Россия и ислам. Том 3 (Батунский) - страница 48

Надо было поэтому отыскать иную, подлинно адекватную на сей раз, методологическую основу – в виде синтеза редукционистского подхода (манифестирующегося в только что названных мною понятиях – «расовый дух», «экономика» и т. п.) и других, воистину глобальных и по форме своей и по сущности.

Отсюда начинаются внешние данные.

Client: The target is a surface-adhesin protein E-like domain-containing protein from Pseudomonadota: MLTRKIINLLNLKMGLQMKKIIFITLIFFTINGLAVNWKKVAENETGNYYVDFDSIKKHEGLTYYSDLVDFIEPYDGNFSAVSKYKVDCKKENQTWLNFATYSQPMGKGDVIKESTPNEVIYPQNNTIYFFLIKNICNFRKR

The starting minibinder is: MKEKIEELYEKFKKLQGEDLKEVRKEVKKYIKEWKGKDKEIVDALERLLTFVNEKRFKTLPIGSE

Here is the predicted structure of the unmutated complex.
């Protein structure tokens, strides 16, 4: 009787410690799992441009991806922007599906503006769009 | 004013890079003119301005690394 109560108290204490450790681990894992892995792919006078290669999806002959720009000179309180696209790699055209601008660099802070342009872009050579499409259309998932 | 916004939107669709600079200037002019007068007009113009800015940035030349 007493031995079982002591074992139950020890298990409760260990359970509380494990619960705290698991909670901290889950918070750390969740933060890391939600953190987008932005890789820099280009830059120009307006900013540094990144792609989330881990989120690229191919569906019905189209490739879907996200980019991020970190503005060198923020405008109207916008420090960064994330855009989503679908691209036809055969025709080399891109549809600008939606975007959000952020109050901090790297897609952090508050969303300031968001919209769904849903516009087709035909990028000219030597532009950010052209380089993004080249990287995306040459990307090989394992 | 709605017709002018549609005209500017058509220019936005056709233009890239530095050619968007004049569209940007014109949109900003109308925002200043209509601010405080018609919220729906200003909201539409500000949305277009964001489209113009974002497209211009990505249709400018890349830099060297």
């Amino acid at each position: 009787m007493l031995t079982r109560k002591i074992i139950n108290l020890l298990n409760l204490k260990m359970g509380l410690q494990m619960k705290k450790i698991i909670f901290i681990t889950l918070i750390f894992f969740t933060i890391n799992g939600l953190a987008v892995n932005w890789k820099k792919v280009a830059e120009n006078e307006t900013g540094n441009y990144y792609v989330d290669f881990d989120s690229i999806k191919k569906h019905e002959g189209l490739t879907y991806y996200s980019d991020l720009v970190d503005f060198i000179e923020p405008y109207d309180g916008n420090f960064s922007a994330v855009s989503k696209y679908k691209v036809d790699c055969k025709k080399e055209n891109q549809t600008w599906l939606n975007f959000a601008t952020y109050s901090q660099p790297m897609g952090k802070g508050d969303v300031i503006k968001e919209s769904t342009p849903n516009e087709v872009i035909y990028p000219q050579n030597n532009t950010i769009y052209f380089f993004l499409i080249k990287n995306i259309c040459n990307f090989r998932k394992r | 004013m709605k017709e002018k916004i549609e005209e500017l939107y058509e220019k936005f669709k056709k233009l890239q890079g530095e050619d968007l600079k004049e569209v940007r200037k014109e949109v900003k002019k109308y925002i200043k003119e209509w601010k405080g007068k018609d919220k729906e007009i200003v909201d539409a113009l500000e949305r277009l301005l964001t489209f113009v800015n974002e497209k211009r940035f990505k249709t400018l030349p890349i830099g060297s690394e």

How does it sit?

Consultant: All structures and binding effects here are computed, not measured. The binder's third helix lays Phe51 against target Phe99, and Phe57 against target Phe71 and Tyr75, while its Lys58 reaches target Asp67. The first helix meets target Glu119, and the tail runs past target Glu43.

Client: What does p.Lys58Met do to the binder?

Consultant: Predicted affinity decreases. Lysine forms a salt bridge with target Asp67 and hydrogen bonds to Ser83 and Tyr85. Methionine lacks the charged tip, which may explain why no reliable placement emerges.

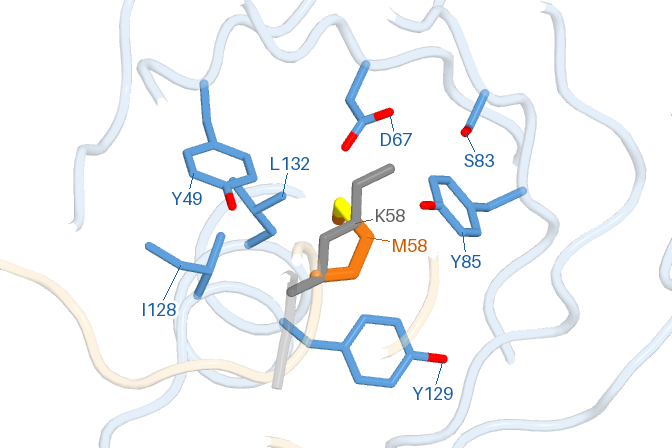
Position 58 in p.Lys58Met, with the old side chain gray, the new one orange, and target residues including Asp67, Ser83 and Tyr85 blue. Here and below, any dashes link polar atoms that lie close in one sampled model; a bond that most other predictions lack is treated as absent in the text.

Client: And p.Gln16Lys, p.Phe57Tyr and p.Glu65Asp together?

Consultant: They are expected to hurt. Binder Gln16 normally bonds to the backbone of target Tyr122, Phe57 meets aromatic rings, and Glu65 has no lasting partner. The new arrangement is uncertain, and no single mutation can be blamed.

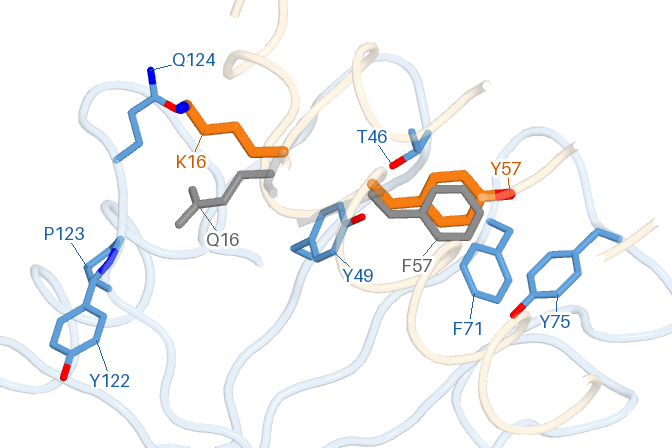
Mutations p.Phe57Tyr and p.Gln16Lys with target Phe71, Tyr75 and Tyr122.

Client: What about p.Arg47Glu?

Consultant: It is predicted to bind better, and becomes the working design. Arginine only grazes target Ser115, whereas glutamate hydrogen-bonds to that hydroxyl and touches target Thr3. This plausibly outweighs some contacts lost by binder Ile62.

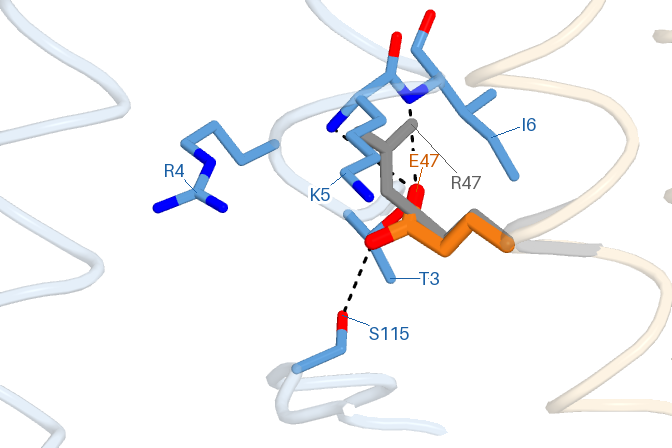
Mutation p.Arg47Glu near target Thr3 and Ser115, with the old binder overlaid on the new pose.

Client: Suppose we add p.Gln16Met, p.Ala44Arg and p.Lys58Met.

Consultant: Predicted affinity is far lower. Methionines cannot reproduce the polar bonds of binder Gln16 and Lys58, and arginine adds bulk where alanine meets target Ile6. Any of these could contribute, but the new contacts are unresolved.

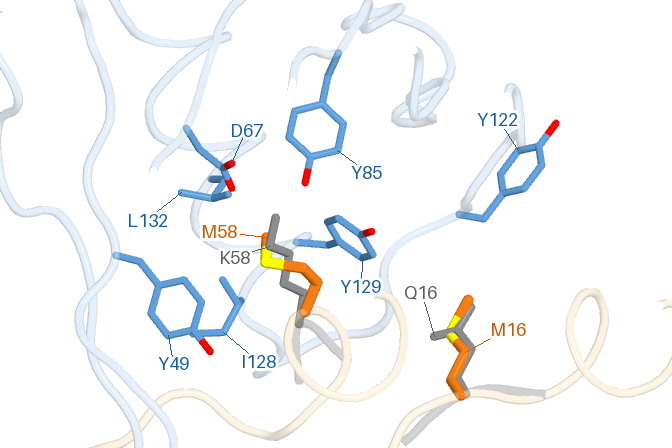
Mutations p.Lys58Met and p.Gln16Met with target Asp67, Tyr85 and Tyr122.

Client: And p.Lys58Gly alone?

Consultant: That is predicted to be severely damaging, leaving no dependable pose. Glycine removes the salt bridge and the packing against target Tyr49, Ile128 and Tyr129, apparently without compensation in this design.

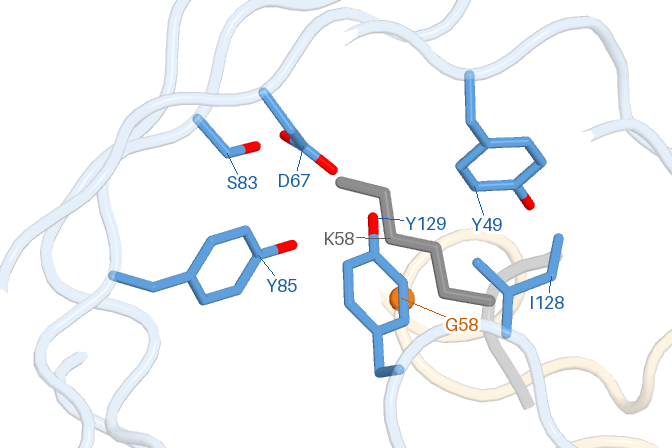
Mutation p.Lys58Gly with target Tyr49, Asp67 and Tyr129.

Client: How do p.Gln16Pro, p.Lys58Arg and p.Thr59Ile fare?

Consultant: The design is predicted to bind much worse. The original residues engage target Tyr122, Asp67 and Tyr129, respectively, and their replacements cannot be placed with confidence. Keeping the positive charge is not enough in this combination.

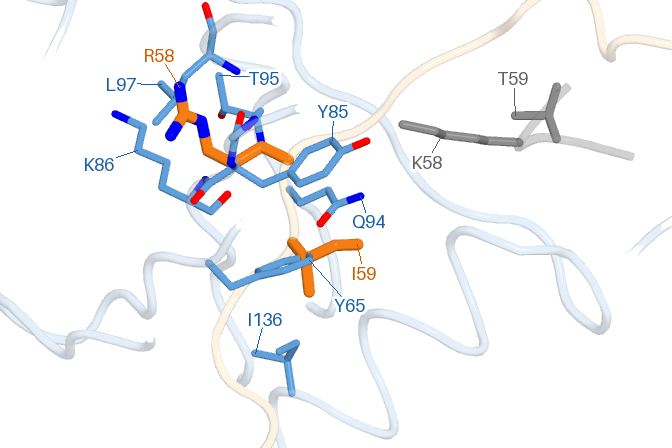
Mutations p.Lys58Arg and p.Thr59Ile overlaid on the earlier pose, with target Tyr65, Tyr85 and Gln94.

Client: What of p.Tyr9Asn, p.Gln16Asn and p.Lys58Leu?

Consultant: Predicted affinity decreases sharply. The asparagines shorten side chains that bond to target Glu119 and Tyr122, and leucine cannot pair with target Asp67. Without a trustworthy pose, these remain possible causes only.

Крымский, уже вследствие особенностей своей натуры – интравертивной, с вечно напряженной эстетической доминантой, – смог острей других ощутить очарование мощной и полиморфной динамики той истории, в центре которой стоит Человек, вне зависимости от его этнических и конфессиональных одеяний – Истории,

– где есть и бесцельно-хаотический порыв;

– и явственно предвидимые, ибо они рождаются под воздействием одних, и только одних, неизменных, как мир, причин, строго-целенаправленные деяния;

– и такие принципиально непредсказуемые, с изначально амбивалентной онтологией, потенции, которые, реализуясь, способны неожиданно и фундаментально изменить судьбы всего земного шара.

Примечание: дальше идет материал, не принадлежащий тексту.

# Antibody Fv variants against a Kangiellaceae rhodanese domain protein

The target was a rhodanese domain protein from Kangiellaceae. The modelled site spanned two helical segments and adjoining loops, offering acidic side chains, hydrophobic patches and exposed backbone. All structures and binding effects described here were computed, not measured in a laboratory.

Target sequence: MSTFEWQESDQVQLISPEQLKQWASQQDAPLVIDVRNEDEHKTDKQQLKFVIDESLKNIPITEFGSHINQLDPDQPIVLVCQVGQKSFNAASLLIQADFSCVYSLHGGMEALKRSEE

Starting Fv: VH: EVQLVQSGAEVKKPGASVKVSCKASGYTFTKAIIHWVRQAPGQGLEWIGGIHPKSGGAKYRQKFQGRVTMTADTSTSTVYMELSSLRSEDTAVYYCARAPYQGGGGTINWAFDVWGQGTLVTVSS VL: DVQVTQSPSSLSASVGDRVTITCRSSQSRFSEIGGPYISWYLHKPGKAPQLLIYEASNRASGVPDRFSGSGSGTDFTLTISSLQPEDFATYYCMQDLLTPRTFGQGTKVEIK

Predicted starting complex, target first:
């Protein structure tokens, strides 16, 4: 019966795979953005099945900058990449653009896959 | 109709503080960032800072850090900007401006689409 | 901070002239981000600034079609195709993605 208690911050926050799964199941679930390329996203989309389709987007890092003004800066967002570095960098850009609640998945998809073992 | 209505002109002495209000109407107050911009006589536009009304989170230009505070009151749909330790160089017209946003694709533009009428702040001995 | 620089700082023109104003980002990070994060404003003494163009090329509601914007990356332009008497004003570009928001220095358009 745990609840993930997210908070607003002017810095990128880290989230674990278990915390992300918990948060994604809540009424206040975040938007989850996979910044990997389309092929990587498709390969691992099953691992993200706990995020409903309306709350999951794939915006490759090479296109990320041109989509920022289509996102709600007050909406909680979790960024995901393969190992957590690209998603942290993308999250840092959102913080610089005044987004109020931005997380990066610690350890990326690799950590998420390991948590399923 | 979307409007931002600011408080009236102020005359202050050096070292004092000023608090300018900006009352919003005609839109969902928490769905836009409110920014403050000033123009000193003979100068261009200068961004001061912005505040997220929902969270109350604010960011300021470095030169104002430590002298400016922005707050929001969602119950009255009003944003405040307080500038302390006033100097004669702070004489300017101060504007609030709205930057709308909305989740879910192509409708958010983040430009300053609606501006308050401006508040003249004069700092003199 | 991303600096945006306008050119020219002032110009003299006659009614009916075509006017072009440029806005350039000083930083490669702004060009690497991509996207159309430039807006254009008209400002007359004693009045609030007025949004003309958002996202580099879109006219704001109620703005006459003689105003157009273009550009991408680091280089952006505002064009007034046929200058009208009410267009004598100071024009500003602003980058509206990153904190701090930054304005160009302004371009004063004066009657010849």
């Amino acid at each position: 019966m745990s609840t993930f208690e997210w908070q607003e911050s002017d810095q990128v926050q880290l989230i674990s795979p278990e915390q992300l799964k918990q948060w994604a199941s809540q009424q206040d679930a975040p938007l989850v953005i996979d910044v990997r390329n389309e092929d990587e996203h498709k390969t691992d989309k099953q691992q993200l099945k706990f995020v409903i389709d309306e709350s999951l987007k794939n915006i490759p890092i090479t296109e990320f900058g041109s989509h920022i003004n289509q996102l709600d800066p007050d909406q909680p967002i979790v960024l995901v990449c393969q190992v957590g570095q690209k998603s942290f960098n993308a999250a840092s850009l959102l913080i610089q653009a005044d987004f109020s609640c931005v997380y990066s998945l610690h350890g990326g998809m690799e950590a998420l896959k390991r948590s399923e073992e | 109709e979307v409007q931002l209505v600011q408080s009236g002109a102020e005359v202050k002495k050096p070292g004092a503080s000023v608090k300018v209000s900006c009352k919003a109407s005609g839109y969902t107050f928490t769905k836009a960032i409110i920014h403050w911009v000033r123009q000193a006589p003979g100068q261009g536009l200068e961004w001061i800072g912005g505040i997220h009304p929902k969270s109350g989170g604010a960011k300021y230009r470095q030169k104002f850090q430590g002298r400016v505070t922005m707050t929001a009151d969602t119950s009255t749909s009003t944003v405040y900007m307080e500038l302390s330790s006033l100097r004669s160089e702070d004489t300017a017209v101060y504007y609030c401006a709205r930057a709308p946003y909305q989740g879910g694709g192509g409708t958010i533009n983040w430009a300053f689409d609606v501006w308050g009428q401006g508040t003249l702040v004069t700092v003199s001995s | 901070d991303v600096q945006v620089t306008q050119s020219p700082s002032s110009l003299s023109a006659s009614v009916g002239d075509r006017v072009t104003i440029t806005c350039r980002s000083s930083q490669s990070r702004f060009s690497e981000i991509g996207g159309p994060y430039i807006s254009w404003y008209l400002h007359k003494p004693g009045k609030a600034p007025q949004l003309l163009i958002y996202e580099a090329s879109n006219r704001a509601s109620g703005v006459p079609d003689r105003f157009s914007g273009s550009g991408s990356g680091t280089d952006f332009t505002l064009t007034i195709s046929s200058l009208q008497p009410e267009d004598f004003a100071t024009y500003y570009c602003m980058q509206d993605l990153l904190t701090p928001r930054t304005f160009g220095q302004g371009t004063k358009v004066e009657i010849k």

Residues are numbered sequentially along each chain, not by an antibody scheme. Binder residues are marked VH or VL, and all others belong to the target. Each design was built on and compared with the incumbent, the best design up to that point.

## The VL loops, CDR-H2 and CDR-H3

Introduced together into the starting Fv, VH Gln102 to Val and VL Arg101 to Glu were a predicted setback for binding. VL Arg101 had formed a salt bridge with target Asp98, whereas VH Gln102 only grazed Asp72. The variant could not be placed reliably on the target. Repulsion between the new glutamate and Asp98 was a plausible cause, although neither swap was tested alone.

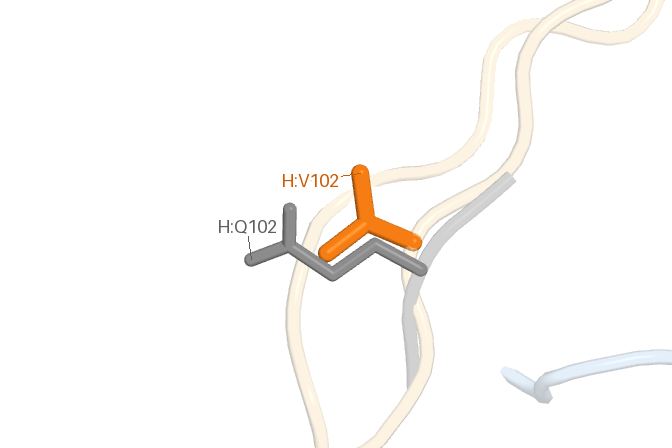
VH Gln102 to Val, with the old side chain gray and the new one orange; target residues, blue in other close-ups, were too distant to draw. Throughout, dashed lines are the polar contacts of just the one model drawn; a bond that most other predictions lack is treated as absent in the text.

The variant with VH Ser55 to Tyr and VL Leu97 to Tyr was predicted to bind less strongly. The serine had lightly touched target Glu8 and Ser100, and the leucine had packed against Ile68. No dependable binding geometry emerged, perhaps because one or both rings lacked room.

И если посмотреть на совокупно-исламоведческое наследие Крымского именно с этой точки зрения, то нетрудно будет убедиться, что он все время пытался сделать ключевым представление о самодостаточности и замкнутости внутреннего мира мусульман – или, если уж говорить наверняка, их наиболее интеллектуально и психологически рафинированных единоверцев, с неординарной интенсивностью переживающих уникальность своего духовного опыта, своего бытия, своей судьбы.

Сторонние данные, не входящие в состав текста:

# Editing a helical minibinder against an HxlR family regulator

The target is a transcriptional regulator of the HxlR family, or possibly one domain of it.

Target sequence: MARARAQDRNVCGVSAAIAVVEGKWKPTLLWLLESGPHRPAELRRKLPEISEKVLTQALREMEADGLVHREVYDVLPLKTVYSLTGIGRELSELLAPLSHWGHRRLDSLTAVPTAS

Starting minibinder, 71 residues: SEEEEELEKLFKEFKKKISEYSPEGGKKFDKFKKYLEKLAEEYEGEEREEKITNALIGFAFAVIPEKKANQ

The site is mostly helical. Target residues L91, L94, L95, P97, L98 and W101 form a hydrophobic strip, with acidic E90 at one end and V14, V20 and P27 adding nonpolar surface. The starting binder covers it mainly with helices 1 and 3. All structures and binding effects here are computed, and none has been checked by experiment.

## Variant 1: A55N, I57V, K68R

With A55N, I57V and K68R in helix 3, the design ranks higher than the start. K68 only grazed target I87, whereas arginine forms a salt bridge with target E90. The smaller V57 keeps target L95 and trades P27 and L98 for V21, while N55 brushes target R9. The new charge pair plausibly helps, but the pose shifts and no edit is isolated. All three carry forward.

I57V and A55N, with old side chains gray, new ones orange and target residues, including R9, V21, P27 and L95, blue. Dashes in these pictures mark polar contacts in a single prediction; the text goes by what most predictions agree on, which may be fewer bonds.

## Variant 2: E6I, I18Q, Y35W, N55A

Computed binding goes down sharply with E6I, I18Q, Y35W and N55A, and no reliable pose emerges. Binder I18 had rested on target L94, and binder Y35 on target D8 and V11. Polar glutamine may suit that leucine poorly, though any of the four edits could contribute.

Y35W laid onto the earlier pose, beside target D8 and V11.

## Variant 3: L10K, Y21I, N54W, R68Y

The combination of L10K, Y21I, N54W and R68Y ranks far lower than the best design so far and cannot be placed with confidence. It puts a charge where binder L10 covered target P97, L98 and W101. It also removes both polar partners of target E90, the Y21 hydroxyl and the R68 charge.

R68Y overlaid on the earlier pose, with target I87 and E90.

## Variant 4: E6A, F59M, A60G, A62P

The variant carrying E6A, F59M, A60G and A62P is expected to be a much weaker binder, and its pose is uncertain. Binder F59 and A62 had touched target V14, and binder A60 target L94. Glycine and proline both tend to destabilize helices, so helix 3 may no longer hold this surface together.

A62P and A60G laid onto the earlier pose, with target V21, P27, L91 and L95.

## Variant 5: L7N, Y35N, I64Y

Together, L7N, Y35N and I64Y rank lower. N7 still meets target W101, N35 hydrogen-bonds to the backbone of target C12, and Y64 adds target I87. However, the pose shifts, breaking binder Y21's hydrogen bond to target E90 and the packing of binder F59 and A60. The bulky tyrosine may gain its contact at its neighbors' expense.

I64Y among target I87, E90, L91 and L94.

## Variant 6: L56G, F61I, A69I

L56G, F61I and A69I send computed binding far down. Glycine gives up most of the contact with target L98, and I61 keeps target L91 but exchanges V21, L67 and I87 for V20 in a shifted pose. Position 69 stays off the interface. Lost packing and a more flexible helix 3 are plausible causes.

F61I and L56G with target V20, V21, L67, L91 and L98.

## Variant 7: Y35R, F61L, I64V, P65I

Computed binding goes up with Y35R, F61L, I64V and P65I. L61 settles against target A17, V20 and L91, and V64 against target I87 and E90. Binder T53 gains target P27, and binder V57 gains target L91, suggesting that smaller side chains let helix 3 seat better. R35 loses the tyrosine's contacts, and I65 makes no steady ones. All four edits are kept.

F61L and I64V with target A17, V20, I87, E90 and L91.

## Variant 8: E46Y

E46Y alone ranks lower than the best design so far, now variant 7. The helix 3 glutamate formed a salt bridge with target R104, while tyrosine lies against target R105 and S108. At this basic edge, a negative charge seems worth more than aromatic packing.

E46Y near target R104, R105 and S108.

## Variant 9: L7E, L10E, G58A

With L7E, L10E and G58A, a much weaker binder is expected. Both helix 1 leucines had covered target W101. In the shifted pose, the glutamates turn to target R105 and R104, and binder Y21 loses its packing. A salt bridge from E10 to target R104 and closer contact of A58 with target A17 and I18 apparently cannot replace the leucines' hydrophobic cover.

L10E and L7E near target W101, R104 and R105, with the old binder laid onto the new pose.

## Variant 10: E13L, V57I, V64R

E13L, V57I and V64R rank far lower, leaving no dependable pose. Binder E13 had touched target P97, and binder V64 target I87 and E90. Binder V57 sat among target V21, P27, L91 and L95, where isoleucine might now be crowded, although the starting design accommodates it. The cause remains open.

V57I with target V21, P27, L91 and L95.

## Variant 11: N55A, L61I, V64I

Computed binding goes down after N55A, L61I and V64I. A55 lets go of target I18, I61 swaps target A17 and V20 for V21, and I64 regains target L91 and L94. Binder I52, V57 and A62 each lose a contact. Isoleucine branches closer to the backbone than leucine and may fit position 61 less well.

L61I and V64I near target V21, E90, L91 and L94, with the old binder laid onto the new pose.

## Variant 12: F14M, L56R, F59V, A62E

Эти люди – и сам Мухаммед в дни его мучительных поисков Божественной Истины, и вдохновенные персидские поэты, и гениальный, наверное, Газали, и, конечно, все те, кого Гольдциэр называл «истинными суфиями».

Поэтому столь часты у Крымского такие категории, как «страдание», «отчаяние», «сомнение», – категории, доселе бывшие в ведении психологии и отчасти теоретического религиеведения, но под пером Крымского ставшие теперь определяющими в онтологической структуре жизнедеятельности духовной элиты мусульманской цивилизации.

А этот решительный поворот в сторону подчеркнуто-ндивидуального жизненного мира потребовал и новой, неакадемической (что, замечу мимоходом, особенно резко бросается в глаза при сравнении работ Крымского с предельно сухими, как правило, бартольдовскими трудами) формы, а именно – приоритета не теоретико-абстрактного схематизирования (благо оно-то никогда не было, напомню, сильной стороной ни одного российского исламоведа), но – обладающей высокой эмоциональностью историко-художественной прозы, которая оказывает сильное суггестивное воздействие отнюдь не философскими генерализациями или своеобычной терминологией, а мастерством эффектного описания конкретных ситуаций и умело подобранных исторических персонажей.